Адвиаг улыбнулся с хищным азартом.
— Основная проблема для нас центристы, верно? Тогда нужно убрать Михаила Северцева и его ближайших помощников. Без них центристы за неделю утратят всё своё влияние и силу.
— При чём здесь Северцев? — не понял Пассер. — Он ведь никто. Всего лишь руководитель центристской службы обеспечения.
— Вот именно! — с торжеством ответил Адвиаг. — Все привыкли презирать службу обеспечения. Даже наша стабилка одно время такой глупостью страдала. А ведь обеспечение — это фундамент любого дела. Цемент для его стен! Работа службы обеспечения незаметна, но без неё все идеологи и стратеги могут повеситься, потому что ни одна из их задумок никогда не воплотится в жизнь, будь она хоть трижды гениальна. И Северцев понимал это с самого начала, генерал Пассер. Он всегда гордился тем, что работает в обеспечении. Он возвёл свою работу до уровня искусства. Или превратил в самостоятельную научную дисциплину. Не знаю, как будет точнее. Великий Конспиратор Северцев, Скользкий и неуловимый. Центристские вожди не зря ценят его жизнь дороже собственной, совсем не зря.
Пассер помолчал, обдумывая услышанное, и сказал, взвешивая каждое слово:
— Арестов среди центристов как минимум втрое меньше, чем среди мятежников других партий. Все их операции практически безупречны. — Пассер зло рассмеялся. — Я не меньше десяти лет учу секретных агентов нашей службы на примерах центристов, но до сих пор так ни разу и не задумался о том, сколько в этом заслуг Михаила Северцева.
— Убрать его нужно только на законных основаниях, — ответил Адвиаг. — Подвести под смертную статью. То же самое касается и помощников Северцева. Нам необходимо всем и каждому доказать, сколь велики сила и власть имперских законов! Плебеи должны воочию убедиться, что кара за их нарушение не только сурова, но и неотвратима!
Пассер хмыкнул.
— Наглядно продемонстрировать могущество имперской власти — это хорошо. Плебеев такое шоу всегда усмиряет крепко и надолго. Но Скользкого подвести под смертную статью? Да как же это надо исхитриться?
— Думайте, генерал Пассер, думайте! И не забывайте — Михаил Северцев вместе со всей своей командой должен быть осуждён и расстрелян не позднее десятого декабря. А сегодня девятнадцатое октября.

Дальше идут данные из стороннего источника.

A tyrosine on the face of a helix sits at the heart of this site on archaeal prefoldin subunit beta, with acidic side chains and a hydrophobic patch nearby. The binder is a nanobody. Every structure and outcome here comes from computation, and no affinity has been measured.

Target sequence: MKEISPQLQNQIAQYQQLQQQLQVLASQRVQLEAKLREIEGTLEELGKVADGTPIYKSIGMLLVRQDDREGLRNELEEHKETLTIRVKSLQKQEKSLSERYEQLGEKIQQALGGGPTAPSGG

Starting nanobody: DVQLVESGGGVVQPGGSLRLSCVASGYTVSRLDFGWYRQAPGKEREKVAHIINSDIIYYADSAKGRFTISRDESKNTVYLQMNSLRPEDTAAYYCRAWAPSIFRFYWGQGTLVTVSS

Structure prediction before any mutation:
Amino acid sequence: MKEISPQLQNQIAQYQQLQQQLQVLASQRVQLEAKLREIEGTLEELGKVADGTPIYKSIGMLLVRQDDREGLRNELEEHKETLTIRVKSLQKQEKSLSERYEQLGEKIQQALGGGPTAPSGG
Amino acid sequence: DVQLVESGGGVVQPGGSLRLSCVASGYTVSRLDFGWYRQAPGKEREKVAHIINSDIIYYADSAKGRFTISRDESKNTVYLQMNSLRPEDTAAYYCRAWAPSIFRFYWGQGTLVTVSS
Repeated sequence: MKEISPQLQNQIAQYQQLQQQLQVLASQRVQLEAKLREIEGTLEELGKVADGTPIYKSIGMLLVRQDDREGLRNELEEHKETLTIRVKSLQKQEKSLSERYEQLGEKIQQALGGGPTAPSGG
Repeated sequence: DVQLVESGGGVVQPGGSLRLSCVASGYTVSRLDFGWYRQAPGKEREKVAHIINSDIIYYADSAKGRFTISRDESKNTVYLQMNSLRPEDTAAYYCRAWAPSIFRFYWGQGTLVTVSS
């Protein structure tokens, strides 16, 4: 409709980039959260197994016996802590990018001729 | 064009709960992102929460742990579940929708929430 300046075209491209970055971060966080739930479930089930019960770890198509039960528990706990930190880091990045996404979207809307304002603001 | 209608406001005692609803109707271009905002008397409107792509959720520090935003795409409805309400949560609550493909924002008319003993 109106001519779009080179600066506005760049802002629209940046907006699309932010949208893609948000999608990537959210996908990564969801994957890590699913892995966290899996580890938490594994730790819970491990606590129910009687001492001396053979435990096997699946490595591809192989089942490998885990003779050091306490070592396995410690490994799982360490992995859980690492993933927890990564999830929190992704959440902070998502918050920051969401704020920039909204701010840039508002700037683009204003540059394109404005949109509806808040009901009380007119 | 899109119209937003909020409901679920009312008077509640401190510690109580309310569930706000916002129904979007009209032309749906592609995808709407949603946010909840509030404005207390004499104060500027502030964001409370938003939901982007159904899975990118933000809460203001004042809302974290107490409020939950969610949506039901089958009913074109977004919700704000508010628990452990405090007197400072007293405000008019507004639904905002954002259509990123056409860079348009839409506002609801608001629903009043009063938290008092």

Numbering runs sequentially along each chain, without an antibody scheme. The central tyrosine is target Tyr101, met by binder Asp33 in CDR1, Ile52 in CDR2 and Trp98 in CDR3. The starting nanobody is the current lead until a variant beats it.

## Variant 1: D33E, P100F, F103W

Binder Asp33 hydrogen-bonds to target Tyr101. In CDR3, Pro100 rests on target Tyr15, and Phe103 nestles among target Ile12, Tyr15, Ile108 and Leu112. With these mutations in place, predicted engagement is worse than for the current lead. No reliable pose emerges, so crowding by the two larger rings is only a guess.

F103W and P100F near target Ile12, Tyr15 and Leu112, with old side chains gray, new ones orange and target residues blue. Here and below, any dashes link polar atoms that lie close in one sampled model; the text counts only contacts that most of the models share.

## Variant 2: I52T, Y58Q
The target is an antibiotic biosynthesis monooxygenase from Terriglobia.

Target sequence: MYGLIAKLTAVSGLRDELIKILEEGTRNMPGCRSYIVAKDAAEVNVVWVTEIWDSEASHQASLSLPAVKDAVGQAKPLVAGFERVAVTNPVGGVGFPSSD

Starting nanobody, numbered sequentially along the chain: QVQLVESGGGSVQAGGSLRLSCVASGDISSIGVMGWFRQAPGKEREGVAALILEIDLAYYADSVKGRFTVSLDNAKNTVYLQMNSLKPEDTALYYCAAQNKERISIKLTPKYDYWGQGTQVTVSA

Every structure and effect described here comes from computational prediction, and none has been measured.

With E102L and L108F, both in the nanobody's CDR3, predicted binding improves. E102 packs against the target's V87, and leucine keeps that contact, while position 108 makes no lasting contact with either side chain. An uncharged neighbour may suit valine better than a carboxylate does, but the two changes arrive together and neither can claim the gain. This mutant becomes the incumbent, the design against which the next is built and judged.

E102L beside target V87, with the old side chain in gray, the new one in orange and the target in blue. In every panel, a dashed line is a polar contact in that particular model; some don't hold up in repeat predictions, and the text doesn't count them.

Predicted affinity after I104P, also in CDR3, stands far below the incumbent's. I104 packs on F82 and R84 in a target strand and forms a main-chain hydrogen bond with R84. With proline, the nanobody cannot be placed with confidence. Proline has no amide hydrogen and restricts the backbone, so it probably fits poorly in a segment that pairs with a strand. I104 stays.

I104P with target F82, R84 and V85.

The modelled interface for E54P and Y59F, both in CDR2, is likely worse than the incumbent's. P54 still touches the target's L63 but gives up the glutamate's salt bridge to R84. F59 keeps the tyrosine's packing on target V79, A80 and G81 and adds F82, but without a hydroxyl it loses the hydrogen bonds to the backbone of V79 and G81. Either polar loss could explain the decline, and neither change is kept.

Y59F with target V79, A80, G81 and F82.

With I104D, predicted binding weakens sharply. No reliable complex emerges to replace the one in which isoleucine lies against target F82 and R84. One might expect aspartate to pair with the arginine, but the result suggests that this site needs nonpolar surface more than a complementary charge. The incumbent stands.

— Боюсь, — тихо ответил Пассер, — до зимы нам не дотянуть. С Северцевым надо разобраться не позднее середины ноября. Поэтому, господин мой директор, тоже поднапрягайте-ка мозги и давайте думать вместе.
Адвиаг длинно и крепко выматерился, но спорить с заместителем не стал. Времени у службы охраны стабильности действительно не оставалось.
* * *
— Ты Цалерис Аллуйган, дипломник Сумеречного лицея, практикант-семь дээрна Ланмаура Шанверига, — медленно проговорил Клемент.
— Да, предвозвестник, — с чельным поклоном подтвердил молоденький наурис.
— Позавчера, 17 октября 2131 года, твой напарник Теодор Пиллас, практикант-один, покончил с собой без приказа или дозволения Исянь-Ши. Чем ты объяснишь этот возмутительный и позорный поступок?